All lines from the first one in the listing below to the one holding "Structure prediction before", inclusive, are to be copied exactly.

····················

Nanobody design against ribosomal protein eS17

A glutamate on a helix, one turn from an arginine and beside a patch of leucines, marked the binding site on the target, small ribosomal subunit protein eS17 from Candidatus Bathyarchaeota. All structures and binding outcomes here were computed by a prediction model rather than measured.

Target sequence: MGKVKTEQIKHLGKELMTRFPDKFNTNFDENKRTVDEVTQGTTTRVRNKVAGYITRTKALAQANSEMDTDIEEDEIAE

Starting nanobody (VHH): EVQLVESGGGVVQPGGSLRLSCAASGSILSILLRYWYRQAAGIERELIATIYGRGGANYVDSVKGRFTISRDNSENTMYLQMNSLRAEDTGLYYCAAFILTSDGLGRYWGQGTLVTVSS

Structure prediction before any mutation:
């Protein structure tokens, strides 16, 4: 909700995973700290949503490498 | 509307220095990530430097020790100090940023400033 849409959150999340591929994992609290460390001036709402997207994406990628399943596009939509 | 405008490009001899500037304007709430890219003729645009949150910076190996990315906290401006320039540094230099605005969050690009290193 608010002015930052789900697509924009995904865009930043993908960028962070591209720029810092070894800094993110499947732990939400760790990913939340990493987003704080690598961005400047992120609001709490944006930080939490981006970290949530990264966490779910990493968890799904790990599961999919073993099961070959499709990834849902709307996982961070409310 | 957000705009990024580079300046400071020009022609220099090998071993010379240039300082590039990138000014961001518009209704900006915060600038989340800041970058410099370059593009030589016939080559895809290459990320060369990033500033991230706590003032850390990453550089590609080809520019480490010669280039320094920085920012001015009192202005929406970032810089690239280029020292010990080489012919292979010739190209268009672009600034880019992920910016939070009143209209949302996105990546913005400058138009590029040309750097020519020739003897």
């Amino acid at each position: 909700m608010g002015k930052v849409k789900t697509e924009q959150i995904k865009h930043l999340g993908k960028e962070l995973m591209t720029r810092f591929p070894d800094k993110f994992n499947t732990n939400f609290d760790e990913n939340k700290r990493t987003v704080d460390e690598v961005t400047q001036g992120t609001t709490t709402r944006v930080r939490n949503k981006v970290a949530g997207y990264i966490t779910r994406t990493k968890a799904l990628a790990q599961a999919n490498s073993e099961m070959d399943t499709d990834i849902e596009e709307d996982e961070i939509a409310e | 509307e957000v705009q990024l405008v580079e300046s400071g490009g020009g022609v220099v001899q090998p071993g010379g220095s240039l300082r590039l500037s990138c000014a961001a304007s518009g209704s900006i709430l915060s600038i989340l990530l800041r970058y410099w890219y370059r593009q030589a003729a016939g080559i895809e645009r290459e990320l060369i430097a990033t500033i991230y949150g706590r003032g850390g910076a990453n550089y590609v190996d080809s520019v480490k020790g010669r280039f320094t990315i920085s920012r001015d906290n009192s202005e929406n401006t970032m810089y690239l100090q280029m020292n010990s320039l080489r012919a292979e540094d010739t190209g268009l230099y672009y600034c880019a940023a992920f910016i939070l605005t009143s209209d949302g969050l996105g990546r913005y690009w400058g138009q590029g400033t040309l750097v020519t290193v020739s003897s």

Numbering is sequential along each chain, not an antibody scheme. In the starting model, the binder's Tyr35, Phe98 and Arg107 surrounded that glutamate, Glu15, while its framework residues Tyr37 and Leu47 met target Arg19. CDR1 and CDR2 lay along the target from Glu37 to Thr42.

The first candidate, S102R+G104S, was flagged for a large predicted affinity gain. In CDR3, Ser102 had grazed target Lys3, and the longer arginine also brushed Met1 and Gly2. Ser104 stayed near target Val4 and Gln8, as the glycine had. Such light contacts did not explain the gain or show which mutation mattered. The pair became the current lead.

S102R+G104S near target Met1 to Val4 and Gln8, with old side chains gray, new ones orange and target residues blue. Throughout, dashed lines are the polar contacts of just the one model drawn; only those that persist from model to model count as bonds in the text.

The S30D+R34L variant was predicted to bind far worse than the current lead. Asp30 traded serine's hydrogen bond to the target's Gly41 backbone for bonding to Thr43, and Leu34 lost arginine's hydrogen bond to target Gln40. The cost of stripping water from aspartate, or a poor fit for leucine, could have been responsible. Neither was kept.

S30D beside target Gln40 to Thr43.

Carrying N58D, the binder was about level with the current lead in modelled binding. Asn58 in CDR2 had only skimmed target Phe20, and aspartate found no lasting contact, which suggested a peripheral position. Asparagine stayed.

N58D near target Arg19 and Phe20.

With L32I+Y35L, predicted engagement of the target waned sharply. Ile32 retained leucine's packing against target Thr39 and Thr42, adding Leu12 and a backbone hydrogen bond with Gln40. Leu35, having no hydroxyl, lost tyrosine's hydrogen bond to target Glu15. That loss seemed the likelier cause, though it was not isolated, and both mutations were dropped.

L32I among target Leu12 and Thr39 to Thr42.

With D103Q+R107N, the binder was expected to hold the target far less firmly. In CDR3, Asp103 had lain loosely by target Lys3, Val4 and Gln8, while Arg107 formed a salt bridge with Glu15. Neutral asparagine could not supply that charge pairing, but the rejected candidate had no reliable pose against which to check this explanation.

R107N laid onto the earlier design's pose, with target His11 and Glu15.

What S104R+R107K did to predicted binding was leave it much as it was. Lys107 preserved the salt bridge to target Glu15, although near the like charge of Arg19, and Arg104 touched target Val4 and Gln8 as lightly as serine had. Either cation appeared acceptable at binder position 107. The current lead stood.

····················

Solution -
Nanobody design against ribosomal protein eS17

A glutamate on a helix, one turn from an arginine and beside a patch of leucines, marked the binding site on the target, small ribosomal subunit protein eS17 from Candidatus Bathyarchaeota. All structures and binding outcomes here were computed by a prediction model rather than measured.

Target sequence: MGKVKTEQIKHLGKELMTRFPDKFNTNFDENKRTVDEVTQGTTTRVRNKVAGYITRTKALAQANSEMDTDIEEDEIAE

Starting nanobody (VHH): EVQLVESGGGVVQPGGSLRLSCAASGSILSILLRYWYRQAAGIERELIATIYGRGGANYVDSVKGRFTISRDNSENTMYLQMNSLRAEDTGLYYCAAFILTSDGLGRYWGQGTLVTVSS

Structure prediction before any mutation:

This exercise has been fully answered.